The preliminary examination tests the student's competence in a research area and readiness for research on some specific problem. The content of the examination is at the discretion of the examining committee. The examination may consist, for example, of a presentation by the student of papers relevant to a research topic agreed upon by the student and the committee; or it may consist of a proposal for thesis research; or it may involve an oral examination over the material in appropriate courses beyond the qualifying level.
The examining committee normally consists of the student's advisory committee and an additional member chosen by the graduate committee. The preliminary examination is to be taken by the end of the third semester following the one in which the student completes the qualifying process and at least two semesters before the examination on the thesis.
The thesis must present new results worthy of publication.
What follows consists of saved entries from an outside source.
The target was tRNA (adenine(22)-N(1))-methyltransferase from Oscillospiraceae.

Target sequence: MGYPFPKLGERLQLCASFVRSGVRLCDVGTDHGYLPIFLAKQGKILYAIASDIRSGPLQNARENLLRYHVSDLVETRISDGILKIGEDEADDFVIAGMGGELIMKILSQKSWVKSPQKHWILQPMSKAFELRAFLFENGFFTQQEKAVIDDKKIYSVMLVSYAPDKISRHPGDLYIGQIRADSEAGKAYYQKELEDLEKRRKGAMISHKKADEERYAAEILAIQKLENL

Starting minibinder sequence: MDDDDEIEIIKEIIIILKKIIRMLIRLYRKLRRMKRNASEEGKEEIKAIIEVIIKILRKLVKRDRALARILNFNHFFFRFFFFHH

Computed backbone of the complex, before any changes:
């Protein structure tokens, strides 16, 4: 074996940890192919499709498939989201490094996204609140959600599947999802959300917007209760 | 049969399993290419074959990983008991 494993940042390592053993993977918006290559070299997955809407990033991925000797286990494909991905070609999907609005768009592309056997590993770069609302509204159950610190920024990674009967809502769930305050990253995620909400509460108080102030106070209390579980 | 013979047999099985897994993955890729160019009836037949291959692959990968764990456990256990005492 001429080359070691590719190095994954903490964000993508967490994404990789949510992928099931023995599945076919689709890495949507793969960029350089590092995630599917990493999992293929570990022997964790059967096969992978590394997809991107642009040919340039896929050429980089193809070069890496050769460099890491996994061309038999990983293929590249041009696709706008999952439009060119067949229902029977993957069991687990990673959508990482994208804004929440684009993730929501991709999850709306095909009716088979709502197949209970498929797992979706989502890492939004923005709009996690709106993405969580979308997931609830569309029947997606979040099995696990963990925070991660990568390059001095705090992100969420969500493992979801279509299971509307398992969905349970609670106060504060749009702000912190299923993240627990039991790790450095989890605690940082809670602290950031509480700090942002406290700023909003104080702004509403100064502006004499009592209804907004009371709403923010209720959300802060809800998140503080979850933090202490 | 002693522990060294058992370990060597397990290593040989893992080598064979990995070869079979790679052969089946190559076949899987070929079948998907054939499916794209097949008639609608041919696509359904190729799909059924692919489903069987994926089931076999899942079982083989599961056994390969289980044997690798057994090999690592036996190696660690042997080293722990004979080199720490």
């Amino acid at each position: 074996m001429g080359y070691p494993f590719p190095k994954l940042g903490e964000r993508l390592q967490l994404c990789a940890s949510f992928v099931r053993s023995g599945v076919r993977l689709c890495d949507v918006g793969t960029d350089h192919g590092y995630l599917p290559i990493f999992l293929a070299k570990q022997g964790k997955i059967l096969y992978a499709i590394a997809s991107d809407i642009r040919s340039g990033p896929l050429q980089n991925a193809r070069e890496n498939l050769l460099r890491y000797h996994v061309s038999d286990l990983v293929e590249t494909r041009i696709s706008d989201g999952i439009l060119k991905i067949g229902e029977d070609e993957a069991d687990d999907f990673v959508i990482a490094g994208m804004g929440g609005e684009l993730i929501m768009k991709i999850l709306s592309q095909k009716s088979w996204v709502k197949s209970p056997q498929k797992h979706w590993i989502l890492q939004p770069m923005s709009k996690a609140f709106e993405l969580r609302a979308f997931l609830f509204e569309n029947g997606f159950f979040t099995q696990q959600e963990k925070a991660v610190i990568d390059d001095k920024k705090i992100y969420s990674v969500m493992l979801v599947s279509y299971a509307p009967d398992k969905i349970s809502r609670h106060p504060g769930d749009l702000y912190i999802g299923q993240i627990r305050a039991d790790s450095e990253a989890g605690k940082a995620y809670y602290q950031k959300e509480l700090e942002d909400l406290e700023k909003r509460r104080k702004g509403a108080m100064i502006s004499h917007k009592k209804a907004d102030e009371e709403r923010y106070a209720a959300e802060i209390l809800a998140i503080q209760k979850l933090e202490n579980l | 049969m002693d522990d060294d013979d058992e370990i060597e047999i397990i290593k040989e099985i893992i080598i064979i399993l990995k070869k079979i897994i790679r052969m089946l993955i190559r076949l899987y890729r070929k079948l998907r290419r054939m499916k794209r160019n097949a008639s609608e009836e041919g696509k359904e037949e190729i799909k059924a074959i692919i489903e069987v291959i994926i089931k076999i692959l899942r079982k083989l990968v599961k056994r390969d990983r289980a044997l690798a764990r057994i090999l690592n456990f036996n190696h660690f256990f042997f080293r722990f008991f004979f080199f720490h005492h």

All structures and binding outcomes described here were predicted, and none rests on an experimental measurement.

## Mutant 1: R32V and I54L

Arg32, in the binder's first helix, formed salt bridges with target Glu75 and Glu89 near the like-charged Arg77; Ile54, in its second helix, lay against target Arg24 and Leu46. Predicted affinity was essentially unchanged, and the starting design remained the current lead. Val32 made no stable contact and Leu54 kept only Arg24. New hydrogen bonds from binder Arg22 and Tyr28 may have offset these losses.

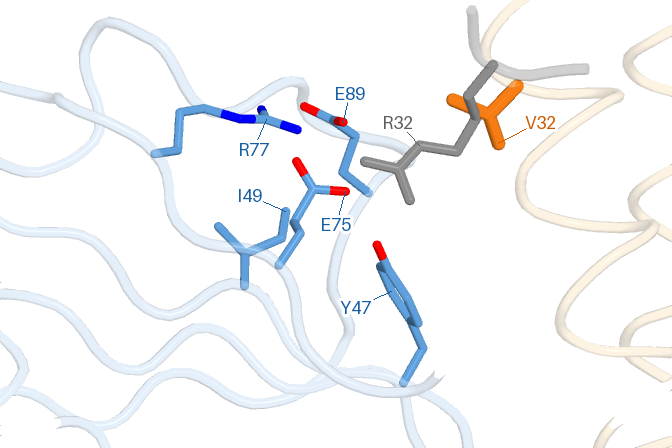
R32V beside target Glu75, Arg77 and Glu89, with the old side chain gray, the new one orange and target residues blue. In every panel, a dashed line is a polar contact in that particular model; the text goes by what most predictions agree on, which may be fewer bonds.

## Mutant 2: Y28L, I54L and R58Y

The student must defend the thesis publicly and to the satisfaction of the examining committee, which normally consists of the student's advisory committee and one additional faculty member representing an area outside that of the thesis.
The thesis should be completed by the end of the fourth semester following the one in which the student passes the preliminary examination. The graduate committee may grant extensions.
- Defense Procedure Instructions
- Thesis Review Instructions
- Thesis Formatting Details
- Thesis Formatting General
Policies and Procedures Manual
All graduate programs at Purdue are governed by the Policies and Procedures Manual for Administering Graduate Student Programs published by the Graduate School.
The Ph.D. requirements as described above apply to all students entering or reentering the Department of Computer Sciences at West Lafayette ("the Department") as degree-seeking graduate students in the summer session of 2002 or later. 2001 Doctoral Program Requirements
Students are governed by the degree requirements in effect when they enter the Department as degree-seeking students. Students who wish to take advantage of subsequent changes may apply to the graduate committee to be governed by all degree requirements in effect at a specified subsequent time. Choosing features from different sets of requirements is not permitted.
For students re-entering, the date of the most recent re-entry determines the degree requirements.
The above requirements for the doctoral program may change without notice.